OT Lectionary

For those who want a change from the Gospel

Easter 2 – Exodus 14:10-31, 15:20-21

‘Sing to the Lord,
    for he is highly exalted.
Both horse and driver
    he has hurled into the sea.’ (Ex 15:21)

We’re probably used to this verse, to the point where we might even have lost the shock value of its complete political incorrectness. The complex story of the escape of the Israelites from Egypt and the destruction of Pharaoh’s army, told in chapter 14, goes beyond being a goodies vs baddies story. The language and the imagery used in the Hebrew text make it clear that this is not just an escape story: it’s actually about the struggle between creation and chaos. Back in Genesis 1 God begins his creation by confronting darkness and chaos, dividing the water (a potent symbol of chaos, as you will have seen if you have been an a dark beach during a night-time storm). The first man and woman are told to be fruitful, and are given meaningful work to do, working in harmony with what call ‘creation’. The writers of this story make it clear that what they want us to see in this story is a new creation, which is necessary because of the oppressive and chaotic reign of Pharaoh. The Israelites are indeed multiplying, but seeing that as a threat Pharaoh tries to limit their fruitfulness by killing their babies. Meaningful and enjoyable work is replaced by back-breaking slave labour. Pharaoh is asked nicely to stop it and let the people go, but in the end the only thing which will force his hand and break his hard-heated will is a series of events in which God uses the things he has originally created for destruction, and ultimately death. Finally the last barrier, the water of the Red Sea, is divided in two, with dry land appearing. But then it flows back, and the entire Egyptian army is wiped out.

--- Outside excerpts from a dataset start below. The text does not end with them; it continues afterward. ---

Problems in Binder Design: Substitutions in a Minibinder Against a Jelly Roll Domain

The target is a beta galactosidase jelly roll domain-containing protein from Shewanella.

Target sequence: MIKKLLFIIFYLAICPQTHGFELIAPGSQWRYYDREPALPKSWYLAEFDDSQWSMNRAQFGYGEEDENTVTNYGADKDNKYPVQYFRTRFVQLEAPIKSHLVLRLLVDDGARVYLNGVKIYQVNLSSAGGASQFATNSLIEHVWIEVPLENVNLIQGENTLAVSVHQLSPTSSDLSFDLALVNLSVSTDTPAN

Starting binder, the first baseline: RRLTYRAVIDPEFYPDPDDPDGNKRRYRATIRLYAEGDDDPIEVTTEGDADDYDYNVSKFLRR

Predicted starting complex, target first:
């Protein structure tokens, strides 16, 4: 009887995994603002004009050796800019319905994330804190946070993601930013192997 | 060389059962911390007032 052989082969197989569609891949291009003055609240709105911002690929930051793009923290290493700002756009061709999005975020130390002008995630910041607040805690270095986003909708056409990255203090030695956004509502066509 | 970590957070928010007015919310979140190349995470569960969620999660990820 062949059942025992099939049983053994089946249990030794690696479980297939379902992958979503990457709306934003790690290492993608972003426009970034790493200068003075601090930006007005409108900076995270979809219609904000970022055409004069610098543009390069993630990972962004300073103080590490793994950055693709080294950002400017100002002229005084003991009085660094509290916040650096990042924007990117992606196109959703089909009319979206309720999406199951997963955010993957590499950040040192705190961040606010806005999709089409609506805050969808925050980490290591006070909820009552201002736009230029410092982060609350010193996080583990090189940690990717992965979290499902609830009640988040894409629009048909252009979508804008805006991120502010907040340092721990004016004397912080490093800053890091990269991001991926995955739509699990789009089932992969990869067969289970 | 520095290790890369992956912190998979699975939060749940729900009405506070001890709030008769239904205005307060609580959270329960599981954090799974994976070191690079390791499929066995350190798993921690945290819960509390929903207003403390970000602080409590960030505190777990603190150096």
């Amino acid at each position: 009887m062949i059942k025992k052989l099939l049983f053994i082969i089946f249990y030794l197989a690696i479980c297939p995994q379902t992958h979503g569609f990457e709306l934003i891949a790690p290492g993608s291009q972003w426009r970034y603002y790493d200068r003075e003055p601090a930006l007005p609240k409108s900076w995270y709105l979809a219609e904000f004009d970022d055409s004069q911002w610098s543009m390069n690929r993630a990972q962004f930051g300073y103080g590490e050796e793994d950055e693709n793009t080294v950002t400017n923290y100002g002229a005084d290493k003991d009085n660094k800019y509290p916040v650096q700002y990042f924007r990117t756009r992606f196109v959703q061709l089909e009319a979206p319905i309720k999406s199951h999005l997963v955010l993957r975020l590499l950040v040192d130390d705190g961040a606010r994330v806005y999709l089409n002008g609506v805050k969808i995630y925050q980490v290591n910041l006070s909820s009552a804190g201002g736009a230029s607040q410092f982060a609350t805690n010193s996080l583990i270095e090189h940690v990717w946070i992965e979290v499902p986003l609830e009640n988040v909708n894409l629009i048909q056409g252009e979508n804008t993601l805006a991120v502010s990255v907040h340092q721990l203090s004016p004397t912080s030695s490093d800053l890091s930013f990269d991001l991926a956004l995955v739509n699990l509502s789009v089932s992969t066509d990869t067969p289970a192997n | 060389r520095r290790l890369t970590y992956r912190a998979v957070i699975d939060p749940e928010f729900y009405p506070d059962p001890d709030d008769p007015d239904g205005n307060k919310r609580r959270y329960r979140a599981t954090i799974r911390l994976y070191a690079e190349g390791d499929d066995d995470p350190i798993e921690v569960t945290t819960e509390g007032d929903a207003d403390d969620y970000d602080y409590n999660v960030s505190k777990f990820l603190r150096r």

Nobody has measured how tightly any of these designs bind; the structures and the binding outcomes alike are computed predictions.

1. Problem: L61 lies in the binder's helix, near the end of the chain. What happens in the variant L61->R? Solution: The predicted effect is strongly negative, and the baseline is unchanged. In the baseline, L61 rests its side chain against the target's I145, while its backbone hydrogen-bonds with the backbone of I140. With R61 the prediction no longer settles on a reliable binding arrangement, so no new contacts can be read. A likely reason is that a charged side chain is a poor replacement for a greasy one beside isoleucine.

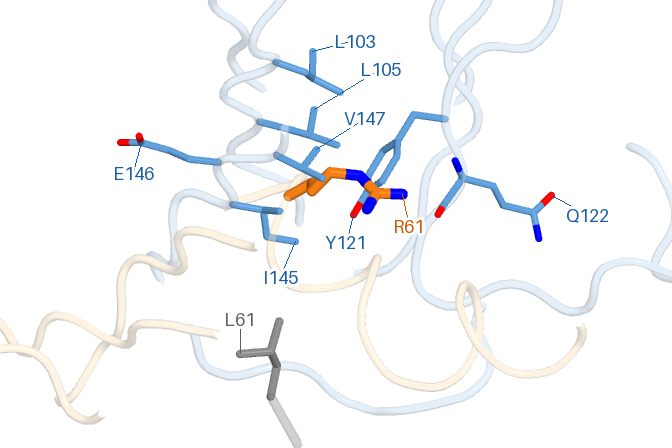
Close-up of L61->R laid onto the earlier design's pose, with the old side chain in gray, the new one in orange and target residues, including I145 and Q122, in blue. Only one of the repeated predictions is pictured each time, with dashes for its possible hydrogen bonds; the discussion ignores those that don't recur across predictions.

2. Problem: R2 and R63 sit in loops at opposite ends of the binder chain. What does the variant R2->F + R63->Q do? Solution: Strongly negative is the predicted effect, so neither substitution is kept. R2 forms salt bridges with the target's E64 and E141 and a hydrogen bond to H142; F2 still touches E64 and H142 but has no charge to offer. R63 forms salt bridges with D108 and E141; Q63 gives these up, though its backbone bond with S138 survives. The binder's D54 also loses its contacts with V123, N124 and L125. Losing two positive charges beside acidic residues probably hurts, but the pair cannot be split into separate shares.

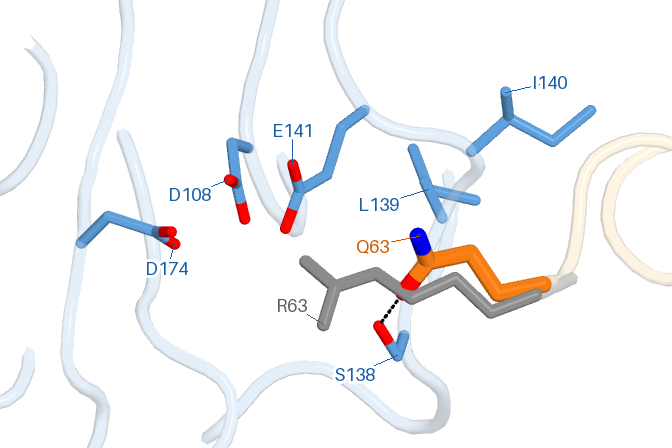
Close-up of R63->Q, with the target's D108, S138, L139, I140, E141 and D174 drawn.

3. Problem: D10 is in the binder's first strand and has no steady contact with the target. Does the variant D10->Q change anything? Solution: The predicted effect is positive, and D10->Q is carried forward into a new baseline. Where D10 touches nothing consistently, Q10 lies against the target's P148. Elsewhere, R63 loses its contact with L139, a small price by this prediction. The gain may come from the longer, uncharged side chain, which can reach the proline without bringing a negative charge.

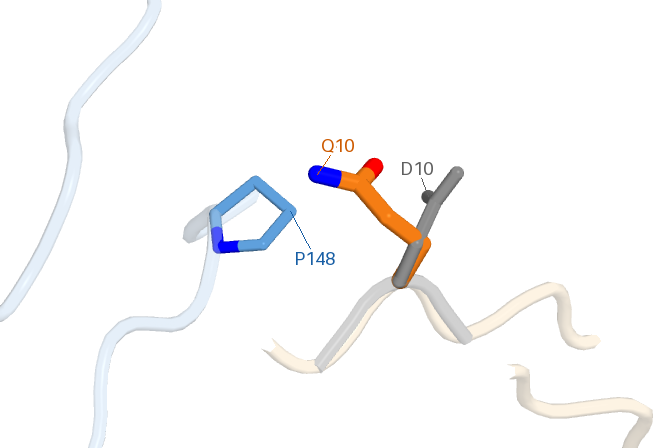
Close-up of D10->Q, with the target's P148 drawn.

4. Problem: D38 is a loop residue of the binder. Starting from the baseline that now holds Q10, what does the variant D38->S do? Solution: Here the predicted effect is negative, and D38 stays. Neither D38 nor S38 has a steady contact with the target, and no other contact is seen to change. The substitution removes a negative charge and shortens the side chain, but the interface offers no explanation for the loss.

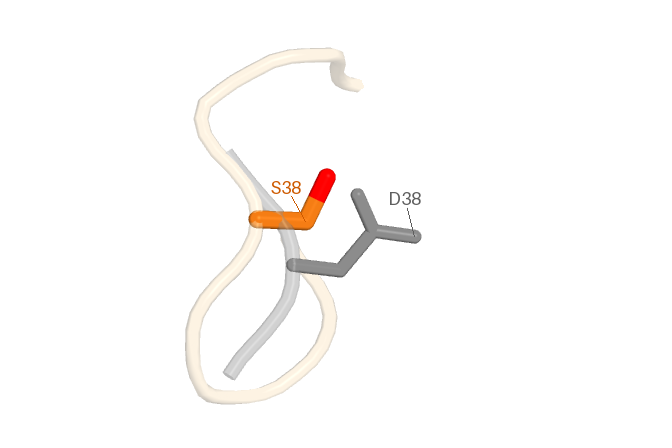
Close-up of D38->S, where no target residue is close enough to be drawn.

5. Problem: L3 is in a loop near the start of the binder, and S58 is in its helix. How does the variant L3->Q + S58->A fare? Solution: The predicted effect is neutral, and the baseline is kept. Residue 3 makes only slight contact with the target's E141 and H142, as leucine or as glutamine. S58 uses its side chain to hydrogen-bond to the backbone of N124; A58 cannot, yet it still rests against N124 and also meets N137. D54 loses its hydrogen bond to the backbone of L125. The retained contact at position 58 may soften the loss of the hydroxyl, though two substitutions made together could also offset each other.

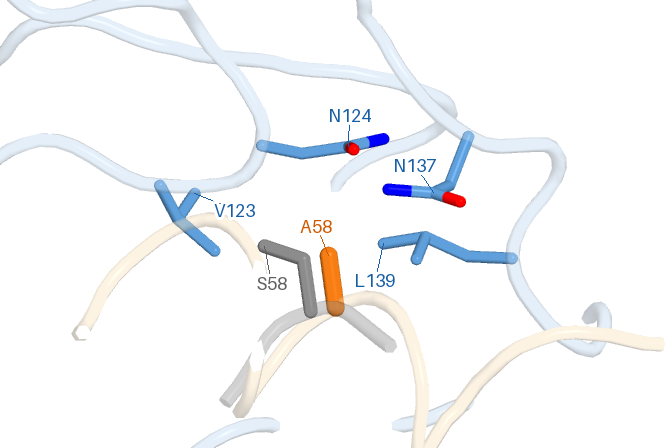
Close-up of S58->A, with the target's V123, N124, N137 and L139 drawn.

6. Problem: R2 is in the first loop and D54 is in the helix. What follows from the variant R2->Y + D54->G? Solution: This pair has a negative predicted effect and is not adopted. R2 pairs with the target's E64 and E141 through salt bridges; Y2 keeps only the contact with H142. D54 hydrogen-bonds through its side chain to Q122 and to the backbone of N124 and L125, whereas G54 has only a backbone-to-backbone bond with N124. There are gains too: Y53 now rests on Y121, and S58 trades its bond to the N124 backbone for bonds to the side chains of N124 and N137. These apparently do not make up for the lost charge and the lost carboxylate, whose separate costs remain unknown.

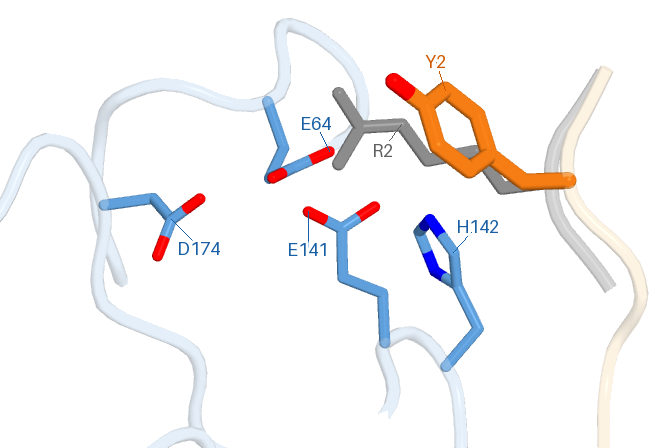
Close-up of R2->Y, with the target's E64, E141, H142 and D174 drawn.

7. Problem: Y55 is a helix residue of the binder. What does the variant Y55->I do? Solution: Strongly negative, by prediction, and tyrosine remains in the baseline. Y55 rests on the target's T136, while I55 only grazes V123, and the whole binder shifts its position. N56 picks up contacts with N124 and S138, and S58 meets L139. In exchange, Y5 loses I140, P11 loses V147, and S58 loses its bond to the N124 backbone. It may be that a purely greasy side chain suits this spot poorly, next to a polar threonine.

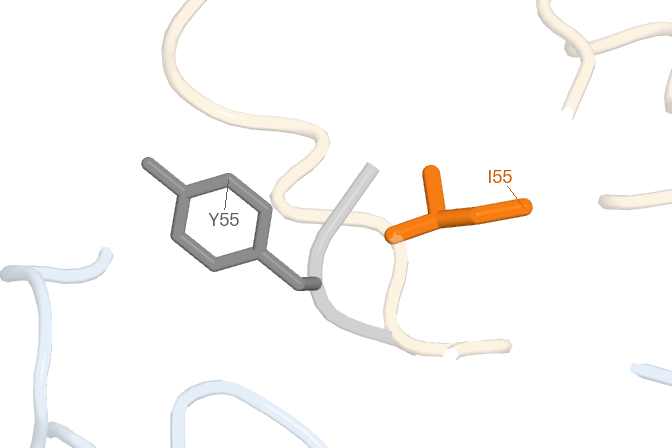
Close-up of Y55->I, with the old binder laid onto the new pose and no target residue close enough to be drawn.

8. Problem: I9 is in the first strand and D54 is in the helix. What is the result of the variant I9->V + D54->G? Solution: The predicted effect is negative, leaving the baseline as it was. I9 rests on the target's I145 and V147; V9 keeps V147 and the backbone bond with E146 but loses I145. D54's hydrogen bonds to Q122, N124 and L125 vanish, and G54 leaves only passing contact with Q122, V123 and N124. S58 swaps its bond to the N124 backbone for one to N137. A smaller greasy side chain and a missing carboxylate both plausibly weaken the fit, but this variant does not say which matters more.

There is an old rabbinic tradition which has angels around God’s throne wanting to sing songs of praise before their Lord, but being rebuked as God says “My handiwork [the Egyptians] are drowning in the sea, and you are reciting a song before me?”[1] What about loving your enemies? But the fact is that sometimes the only way for some people to receive freedom from oppression is for some other people to die. Oppressive empires are not disembodied entities, they are people selling their souls to evil, and refusing to act justly or mercifully. If you were to ask the people of the Ukraine how they would feel about the possibility of Vladimir Putin’s demise, I suspect there might be a few tambourines coming out. I doubt whether holocaust survivors shed too many tears after Hitler’s death in 1945. So when God worked his salvation for his people, it had to happen through the demise of other people, just as later the return from exile came because of the death of Babylonian king Nebuchadnezzar and the defeat of his oppressive nation by the Persians. Only as an evil empire is undone can a new age dawn. The Exodus really is a new creation, with nature itself working both destructively and creatively in the formation of a new people of God, the fulfilment of his promises to Abraham hundreds of years earlier.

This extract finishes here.